Formas as mais arrojadas campeiam em tudo o que se vê. Formas complexas, com origem no ponto, o mais rudimentar elemento na hierarquia geométrica. Ponto aquele que não tem partes ou o que não tem grandeza alguma, para Euclides. Para os que já se esqueceram: o pai da geometria, como é conhecido, e à custa da qual se confecciona a tralha que invade nossa vida para facilitá-la e torná-la mais interessante.

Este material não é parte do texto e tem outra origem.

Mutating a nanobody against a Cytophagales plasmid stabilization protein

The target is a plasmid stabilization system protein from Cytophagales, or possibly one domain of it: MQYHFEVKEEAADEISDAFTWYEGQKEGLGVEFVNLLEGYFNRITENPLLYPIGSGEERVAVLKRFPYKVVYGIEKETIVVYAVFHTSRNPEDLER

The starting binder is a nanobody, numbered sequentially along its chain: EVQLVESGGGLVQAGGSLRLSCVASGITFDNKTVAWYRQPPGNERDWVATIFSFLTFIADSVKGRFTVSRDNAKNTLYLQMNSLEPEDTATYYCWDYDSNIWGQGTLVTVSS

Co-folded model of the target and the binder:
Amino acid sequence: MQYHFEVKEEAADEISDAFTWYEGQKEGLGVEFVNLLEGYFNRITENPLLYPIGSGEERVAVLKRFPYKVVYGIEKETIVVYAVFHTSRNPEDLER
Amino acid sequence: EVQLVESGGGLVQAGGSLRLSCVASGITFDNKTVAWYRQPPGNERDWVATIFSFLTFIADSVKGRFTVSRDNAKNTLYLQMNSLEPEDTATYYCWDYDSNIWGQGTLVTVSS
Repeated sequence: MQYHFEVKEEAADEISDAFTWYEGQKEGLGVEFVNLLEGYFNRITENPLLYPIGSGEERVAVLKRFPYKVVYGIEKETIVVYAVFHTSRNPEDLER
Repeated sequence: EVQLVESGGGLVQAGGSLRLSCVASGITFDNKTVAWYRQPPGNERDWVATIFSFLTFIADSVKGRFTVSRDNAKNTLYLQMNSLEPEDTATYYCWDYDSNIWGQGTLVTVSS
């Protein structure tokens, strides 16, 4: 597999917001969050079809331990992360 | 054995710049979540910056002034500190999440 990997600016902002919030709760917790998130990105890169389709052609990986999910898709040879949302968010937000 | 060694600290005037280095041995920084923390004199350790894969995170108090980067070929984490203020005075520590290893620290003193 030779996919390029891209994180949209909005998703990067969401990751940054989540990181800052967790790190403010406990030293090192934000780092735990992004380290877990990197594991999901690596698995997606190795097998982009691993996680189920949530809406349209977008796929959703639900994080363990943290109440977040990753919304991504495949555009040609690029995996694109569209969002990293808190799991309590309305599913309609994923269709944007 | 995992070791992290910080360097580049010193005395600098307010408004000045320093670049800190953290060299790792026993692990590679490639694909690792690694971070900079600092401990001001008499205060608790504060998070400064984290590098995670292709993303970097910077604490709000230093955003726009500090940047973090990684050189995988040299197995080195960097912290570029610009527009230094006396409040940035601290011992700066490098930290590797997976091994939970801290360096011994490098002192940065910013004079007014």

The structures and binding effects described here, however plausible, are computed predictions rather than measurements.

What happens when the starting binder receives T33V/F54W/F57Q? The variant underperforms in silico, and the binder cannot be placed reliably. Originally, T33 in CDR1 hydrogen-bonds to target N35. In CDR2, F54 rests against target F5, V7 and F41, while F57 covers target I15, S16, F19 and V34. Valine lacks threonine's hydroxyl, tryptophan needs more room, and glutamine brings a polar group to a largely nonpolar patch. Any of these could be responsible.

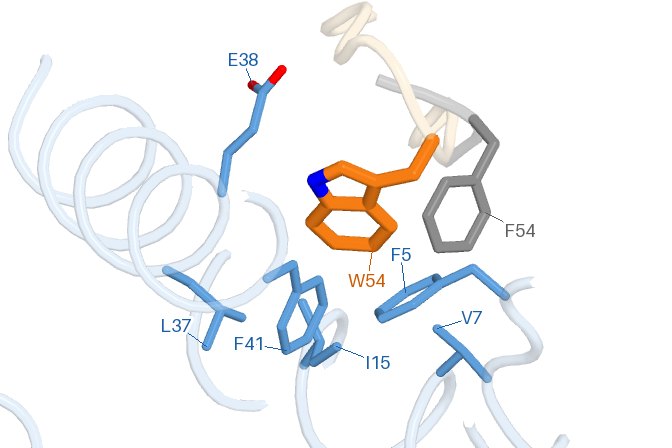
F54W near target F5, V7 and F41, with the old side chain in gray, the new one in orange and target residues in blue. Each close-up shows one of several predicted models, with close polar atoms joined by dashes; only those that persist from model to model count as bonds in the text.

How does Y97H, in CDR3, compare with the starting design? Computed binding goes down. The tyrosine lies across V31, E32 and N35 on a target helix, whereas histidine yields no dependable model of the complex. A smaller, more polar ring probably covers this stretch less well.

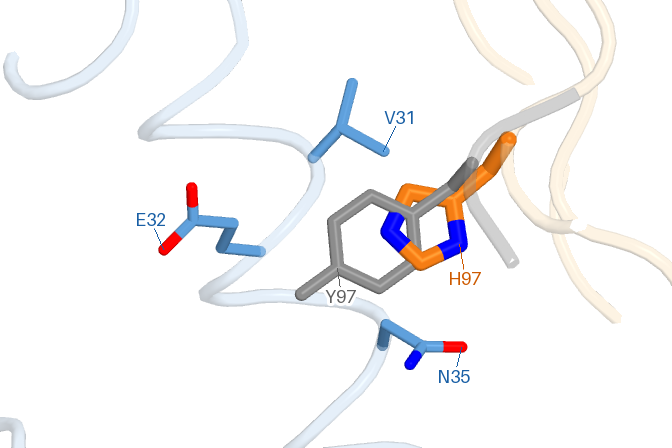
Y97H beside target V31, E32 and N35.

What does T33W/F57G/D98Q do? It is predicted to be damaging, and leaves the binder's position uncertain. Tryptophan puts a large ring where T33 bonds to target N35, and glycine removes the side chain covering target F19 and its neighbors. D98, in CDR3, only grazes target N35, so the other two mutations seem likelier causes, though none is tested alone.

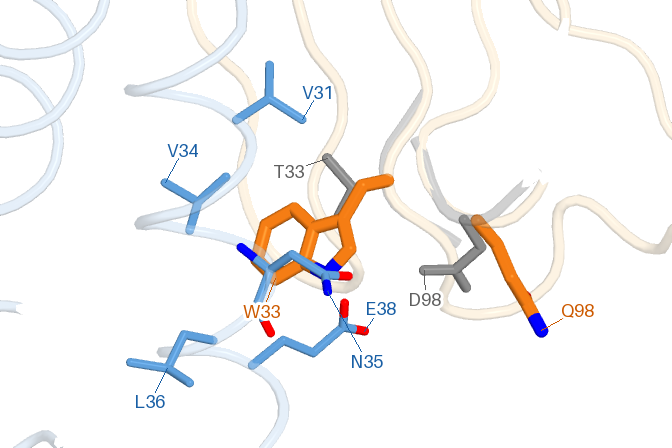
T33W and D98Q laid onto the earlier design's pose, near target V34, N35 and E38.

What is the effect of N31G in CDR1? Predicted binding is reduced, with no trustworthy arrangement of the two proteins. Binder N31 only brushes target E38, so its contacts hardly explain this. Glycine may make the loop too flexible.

Dentro da mesma esclarecedora linha de Euclides: linha é o que tem comprimento, sem largura. Depreende-se daí que o geômetra quis fazer sombra a Ovídio em termos de imagem poética. Nossas suspeitas confirmam-se ao supor que, as extremidades da linha são pontos e que a linha reta é aquela que está posta igualmente entre suas extremidades e superfície é o que tem comprimento e largura. Comprimento e largura, sem o querer, fazem da superfície uma imagem onírica que nos intriga. E, não seria essa a intenção do ilustre grego?
Para invalidar, o que afirmo, rebate: as extremidades da superfície são linhas e superfície plana é aquela sobre a qual se assenta toda linha reta entre dois pontos quaisquer, sem estarem direitura uma com a outra. Para o estudante habituado à assepsia da mente, em termos de imagens que provoquem desafios, um prato indigesto.
Agora, na dança entre linhas, Euclides prevê que algumas caem sobre as outras. Quando uma linha reta caindo sobre outra linha reta, fizer com esta dois ângulos iguais, cada um destes ângulos se chama ângulo reto e a linha sobre a qual cai é a perpendicular. Quer-nos parecer que a tradução do original grego para o português não foi lá muito feliz, sem impedir aceitar a sugestão da frase final e circular por entre a realidade geométrica com um sorriso equilátero nos lábios já que: duas quantidades que se ajustam perfeitamente uma à outra são iguais!